+++ TASK INPUTS +++
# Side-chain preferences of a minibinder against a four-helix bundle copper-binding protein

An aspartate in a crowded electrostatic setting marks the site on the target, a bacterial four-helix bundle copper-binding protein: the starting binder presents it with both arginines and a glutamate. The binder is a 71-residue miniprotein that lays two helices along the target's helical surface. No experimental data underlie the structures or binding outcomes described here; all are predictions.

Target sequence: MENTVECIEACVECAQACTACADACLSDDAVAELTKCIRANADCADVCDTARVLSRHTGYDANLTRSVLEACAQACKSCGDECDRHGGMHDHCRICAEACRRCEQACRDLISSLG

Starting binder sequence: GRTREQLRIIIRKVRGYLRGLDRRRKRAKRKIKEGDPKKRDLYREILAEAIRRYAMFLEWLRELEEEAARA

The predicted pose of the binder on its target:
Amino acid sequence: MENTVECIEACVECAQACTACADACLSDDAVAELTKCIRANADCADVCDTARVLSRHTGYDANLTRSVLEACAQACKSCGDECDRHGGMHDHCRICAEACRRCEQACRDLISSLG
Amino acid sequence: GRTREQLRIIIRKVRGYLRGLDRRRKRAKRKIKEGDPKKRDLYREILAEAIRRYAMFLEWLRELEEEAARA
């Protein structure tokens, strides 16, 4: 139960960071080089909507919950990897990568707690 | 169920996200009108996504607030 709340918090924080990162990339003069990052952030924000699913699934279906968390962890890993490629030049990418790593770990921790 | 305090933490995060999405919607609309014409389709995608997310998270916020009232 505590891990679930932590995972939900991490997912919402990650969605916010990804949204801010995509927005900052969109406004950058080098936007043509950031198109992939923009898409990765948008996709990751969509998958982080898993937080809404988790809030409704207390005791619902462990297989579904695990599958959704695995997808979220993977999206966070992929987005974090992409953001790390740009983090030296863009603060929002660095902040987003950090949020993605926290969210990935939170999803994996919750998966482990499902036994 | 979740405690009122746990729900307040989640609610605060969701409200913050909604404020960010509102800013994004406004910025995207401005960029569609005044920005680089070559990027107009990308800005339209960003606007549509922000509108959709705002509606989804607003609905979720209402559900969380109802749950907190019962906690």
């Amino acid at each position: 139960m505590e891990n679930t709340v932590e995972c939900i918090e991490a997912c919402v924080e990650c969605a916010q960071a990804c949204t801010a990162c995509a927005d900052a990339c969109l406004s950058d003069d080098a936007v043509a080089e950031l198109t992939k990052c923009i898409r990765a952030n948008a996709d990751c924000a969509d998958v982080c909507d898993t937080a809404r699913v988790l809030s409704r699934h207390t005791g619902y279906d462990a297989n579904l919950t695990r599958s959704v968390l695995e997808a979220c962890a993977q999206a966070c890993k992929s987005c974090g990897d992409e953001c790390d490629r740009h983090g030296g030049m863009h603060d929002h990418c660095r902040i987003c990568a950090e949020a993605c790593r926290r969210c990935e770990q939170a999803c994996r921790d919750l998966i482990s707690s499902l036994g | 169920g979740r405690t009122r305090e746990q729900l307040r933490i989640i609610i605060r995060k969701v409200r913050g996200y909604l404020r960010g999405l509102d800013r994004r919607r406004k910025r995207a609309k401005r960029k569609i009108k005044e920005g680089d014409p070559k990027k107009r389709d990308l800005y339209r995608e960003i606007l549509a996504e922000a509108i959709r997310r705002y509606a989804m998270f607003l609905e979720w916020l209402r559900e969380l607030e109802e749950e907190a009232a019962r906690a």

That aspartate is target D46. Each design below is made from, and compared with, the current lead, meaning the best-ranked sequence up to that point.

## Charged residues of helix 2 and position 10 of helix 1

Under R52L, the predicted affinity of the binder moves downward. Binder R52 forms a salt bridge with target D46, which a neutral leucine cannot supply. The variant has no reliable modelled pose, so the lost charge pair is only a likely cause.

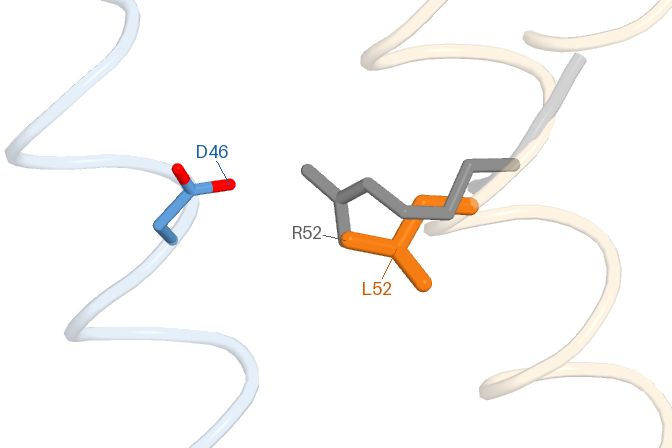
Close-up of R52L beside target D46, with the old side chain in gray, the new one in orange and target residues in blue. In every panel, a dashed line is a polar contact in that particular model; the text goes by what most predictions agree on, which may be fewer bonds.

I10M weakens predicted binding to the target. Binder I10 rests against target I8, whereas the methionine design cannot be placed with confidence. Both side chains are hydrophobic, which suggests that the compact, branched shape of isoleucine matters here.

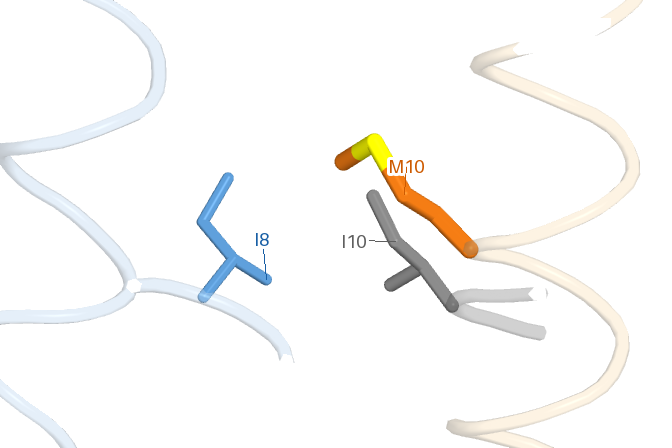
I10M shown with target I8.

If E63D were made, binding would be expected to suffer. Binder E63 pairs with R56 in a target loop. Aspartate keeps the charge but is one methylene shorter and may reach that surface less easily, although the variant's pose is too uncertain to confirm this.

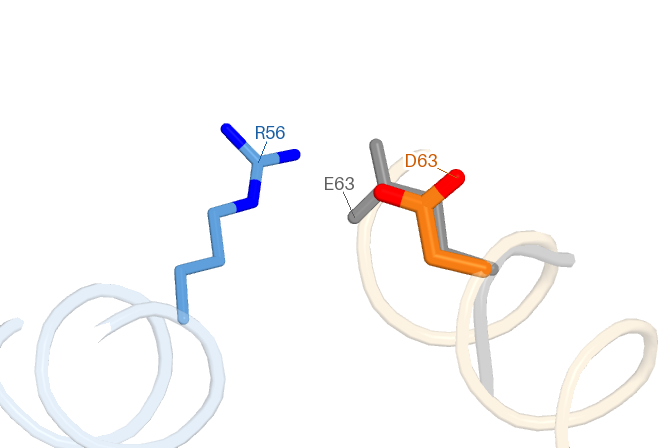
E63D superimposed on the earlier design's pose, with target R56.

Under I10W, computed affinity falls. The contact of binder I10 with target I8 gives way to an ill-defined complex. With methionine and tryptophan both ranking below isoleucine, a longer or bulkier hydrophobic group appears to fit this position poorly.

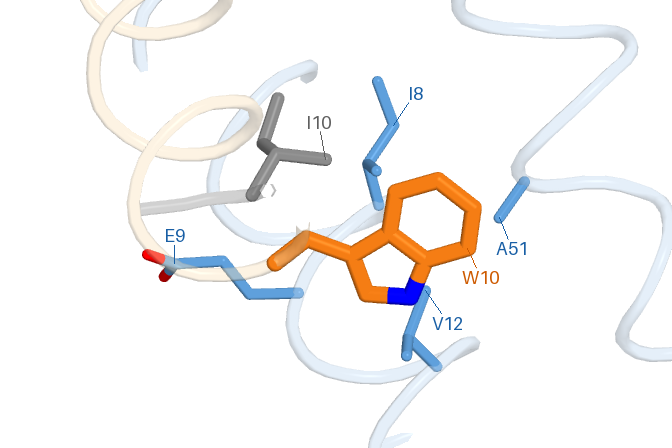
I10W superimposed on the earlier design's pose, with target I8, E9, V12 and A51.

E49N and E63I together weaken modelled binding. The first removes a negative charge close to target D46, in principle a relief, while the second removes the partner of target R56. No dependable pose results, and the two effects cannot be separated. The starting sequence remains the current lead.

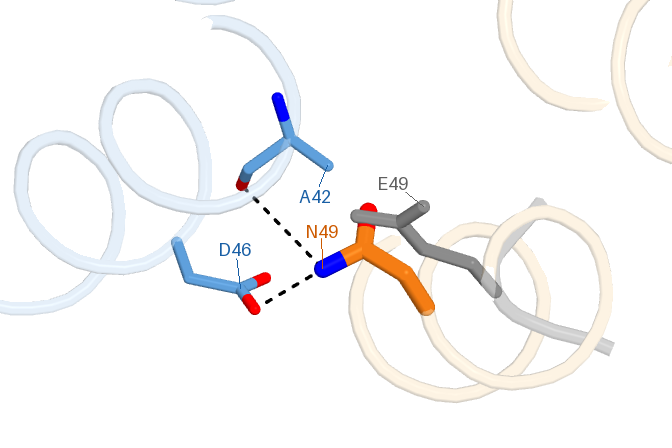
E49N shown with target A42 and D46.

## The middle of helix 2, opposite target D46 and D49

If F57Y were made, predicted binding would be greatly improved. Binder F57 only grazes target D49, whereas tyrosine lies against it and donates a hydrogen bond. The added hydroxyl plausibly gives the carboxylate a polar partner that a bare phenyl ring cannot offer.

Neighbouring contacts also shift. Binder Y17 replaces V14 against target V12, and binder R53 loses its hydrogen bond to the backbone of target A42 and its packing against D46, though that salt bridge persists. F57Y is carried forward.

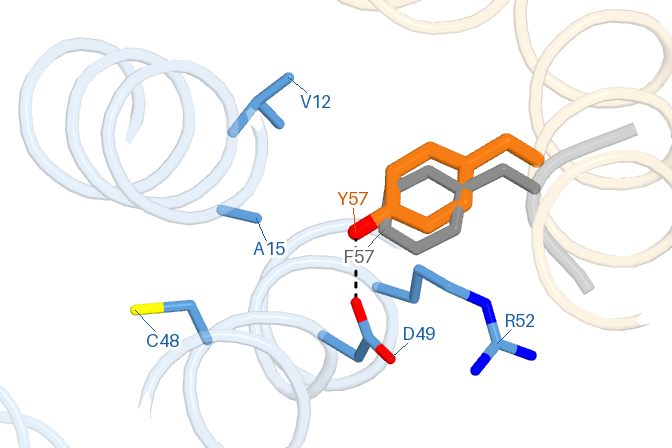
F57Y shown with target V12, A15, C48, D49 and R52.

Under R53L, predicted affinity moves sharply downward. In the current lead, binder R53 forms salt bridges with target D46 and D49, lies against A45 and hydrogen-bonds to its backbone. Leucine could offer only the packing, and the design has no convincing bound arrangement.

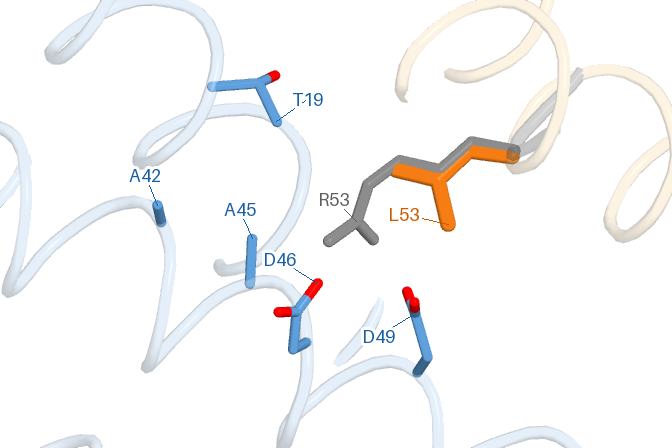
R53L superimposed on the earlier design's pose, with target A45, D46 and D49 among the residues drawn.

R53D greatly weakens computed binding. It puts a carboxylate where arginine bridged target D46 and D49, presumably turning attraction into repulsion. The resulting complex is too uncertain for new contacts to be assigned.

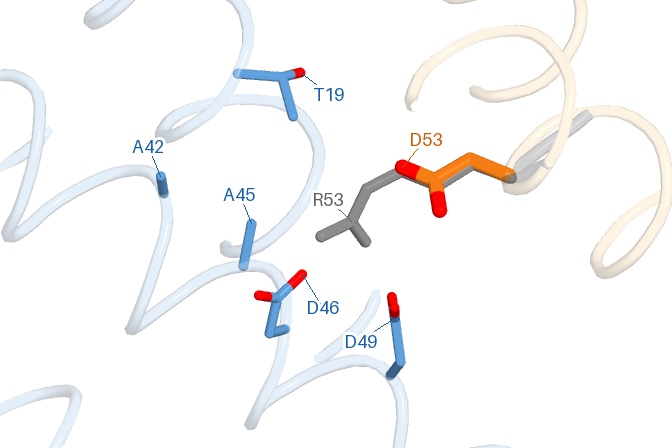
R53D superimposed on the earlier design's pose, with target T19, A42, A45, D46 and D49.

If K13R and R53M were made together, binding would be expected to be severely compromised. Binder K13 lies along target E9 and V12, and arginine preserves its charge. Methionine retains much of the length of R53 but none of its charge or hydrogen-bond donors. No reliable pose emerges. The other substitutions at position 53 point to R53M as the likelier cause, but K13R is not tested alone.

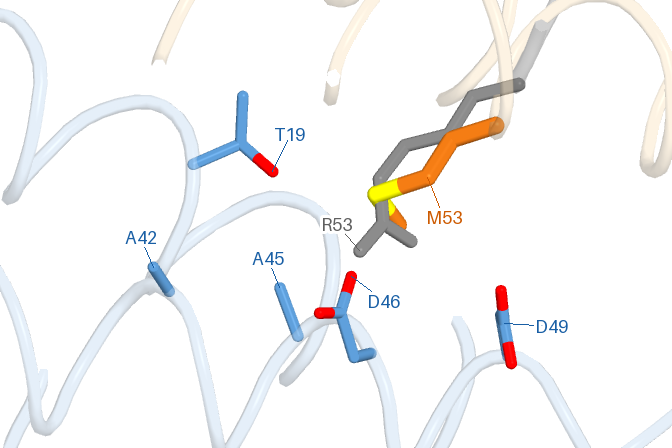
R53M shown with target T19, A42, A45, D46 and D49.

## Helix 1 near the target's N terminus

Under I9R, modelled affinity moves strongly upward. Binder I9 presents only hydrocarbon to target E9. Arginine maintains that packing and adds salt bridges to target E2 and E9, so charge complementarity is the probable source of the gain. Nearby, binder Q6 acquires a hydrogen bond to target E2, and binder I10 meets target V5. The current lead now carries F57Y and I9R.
+++
WHAT TO WORK ON —
Every entry, word for word, should be given again; the pictures are not part of the copy.

RESULT BELOW —
# Side-chain preferences of a minibinder against a four-helix bundle copper-binding protein

An aspartate in a crowded electrostatic setting marks the site on the target, a bacterial four-helix bundle copper-binding protein: the starting binder presents it with both arginines and a glutamate. The binder is a 71-residue miniprotein that lays two helices along the target's helical surface. No experimental data underlie the structures or binding outcomes described here; all are predictions.

Target sequence: MENTVECIEACVECAQACTACADACLSDDAVAELTKCIRANADCADVCDTARVLSRHTGYDANLTRSVLEACAQACKSCGDECDRHGGMHDHCRICAEACRRCEQACRDLISSLG

Starting binder sequence: GRTREQLRIIIRKVRGYLRGLDRRRKRAKRKIKEGDPKKRDLYREILAEAIRRYAMFLEWLRELEEEAARA

The predicted pose of the binder on its target:
Amino acid sequence: MENTVECIEACVECAQACTACADACLSDDAVAELTKCIRANADCADVCDTARVLSRHTGYDANLTRSVLEACAQACKSCGDECDRHGGMHDHCRICAEACRRCEQACRDLISSLG
Amino acid sequence: GRTREQLRIIIRKVRGYLRGLDRRRKRAKRKIKEGDPKKRDLYREILAEAIRRYAMFLEWLRELEEEAARA
């Protein structure tokens, strides 16, 4: 139960960071080089909507919950990897990568707690 | 169920996200009108996504607030 709340918090924080990162990339003069990052952030924000699913699934279906968390962890890993490629030049990418790593770990921790 | 305090933490995060999405919607609309014409389709995608997310998270916020009232 505590891990679930932590995972939900991490997912919402990650969605916010990804949204801010995509927005900052969109406004950058080098936007043509950031198109992939923009898409990765948008996709990751969509998958982080898993937080809404988790809030409704207390005791619902462990297989579904695990599958959704695995997808979220993977999206966070992929987005974090992409953001790390740009983090030296863009603060929002660095902040987003950090949020993605926290969210990935939170999803994996919750998966482990499902036994 | 979740405690009122746990729900307040989640609610605060969701409200913050909604404020960010509102800013994004406004910025995207401005960029569609005044920005680089070559990027107009990308800005339209960003606007549509922000509108959709705002509606989804607003609905979720209402559900969380109802749950907190019962906690």
């Amino acid at each position: 139960m505590e891990n679930t709340v932590e995972c939900i918090e991490a997912c919402v924080e990650c969605a916010q960071a990804c949204t801010a990162c995509a927005d900052a990339c969109l406004s950058d003069d080098a936007v043509a080089e950031l198109t992939k990052c923009i898409r990765a952030n948008a996709d990751c924000a969509d998958v982080c909507d898993t937080a809404r699913v988790l809030s409704r699934h207390t005791g619902y279906d462990a297989n579904l919950t695990r599958s959704v968390l695995e997808a979220c962890a993977q999206a966070c890993k992929s987005c974090g990897d992409e953001c790390d490629r740009h983090g030296g030049m863009h603060d929002h990418c660095r902040i987003c990568a950090e949020a993605c790593r926290r969210c990935e770990q939170a999803c994996r921790d919750l998966i482990s707690s499902l036994g | 169920g979740r405690t009122r305090e746990q729900l307040r933490i989640i609610i605060r995060k969701v409200r913050g996200y909604l404020r960010g999405l509102d800013r994004r919607r406004k910025r995207a609309k401005r960029k569609i009108k005044e920005g680089d014409p070559k990027k107009r389709d990308l800005y339209r995608e960003i606007l549509a996504e922000a509108i959709r997310r705002y509606a989804m998270f607003l609905e979720w916020l209402r559900e969380l607030e109802e749950e907190a009232a019962r906690a």

That aspartate is target D46. Each design below is made from, and compared with, the current lead, meaning the best-ranked sequence up to that point.

## Charged residues of helix 2 and position 10 of helix 1

Under R52L, the predicted affinity of the binder moves downward. Binder R52 forms a salt bridge with target D46, which a neutral leucine cannot supply. The variant has no reliable modelled pose, so the lost charge pair is only a likely cause.

Close-up of R52L beside target D46, with the old side chain in gray, the new one in orange and target residues in blue. In every panel, a dashed line is a polar contact in that particular model; the text goes by what most predictions agree on, which may be fewer bonds.

I10M weakens predicted binding to the target. Binder I10 rests against target I8, whereas the methionine design cannot be placed with confidence. Both side chains are hydrophobic, which suggests that the compact, branched shape of isoleucine matters here.

I10M shown with target I8.

If E63D were made, binding would be expected to suffer. Binder E63 pairs with R56 in a target loop. Aspartate keeps the charge but is one methylene shorter and may reach that surface less easily, although the variant's pose is too uncertain to confirm this.

E63D superimposed on the earlier design's pose, with target R56.

Under I10W, computed affinity falls. The contact of binder I10 with target I8 gives way to an ill-defined complex. With methionine and tryptophan both ranking below isoleucine, a longer or bulkier hydrophobic group appears to fit this position poorly.

I10W superimposed on the earlier design's pose, with target I8, E9, V12 and A51.

E49N and E63I together weaken modelled binding. The first removes a negative charge close to target D46, in principle a relief, while the second removes the partner of target R56. No dependable pose results, and the two effects cannot be separated. The starting sequence remains the current lead.

E49N shown with target A42 and D46.

## The middle of helix 2, opposite target D46 and D49

If F57Y were made, predicted binding would be greatly improved. Binder F57 only grazes target D49, whereas tyrosine lies against it and donates a hydrogen bond. The added hydroxyl plausibly gives the carboxylate a polar partner that a bare phenyl ring cannot offer.

Neighbouring contacts also shift. Binder Y17 replaces V14 against target V12, and binder R53 loses its hydrogen bond to the backbone of target A42 and its packing against D46, though that salt bridge persists. F57Y is carried forward.

F57Y shown with target V12, A15, C48, D49 and R52.

Under R53L, predicted affinity moves sharply downward. In the current lead, binder R53 forms salt bridges with target D46 and D49, lies against A45 and hydrogen-bonds to its backbone. Leucine could offer only the packing, and the design has no convincing bound arrangement.

R53L superimposed on the earlier design's pose, with target A45, D46 and D49 among the residues drawn.

R53D greatly weakens computed binding. It puts a carboxylate where arginine bridged target D46 and D49, presumably turning attraction into repulsion. The resulting complex is too uncertain for new contacts to be assigned.

R53D superimposed on the earlier design's pose, with target T19, A42, A45, D46 and D49.

If K13R and R53M were made together, binding would be expected to be severely compromised. Binder K13 lies along target E9 and V12, and arginine preserves its charge. Methionine retains much of the length of R53 but none of its charge or hydrogen-bond donors. No reliable pose emerges. The other substitutions at position 53 point to R53M as the likelier cause, but K13R is not tested alone.

R53M shown with target T19, A42, A45, D46 and D49.

## Helix 1 near the target's N terminus

Under I9R, modelled affinity moves strongly upward. Binder I9 presents only hydrocarbon to target E9. Arginine maintains that packing and adds salt bridges to target E2 and E9, so charge complementarity is the probable source of the gain. Nearby, binder Q6 acquires a hydrogen bond to target E2, and binder I10 meets target V5. The current lead now carries F57Y and I9R.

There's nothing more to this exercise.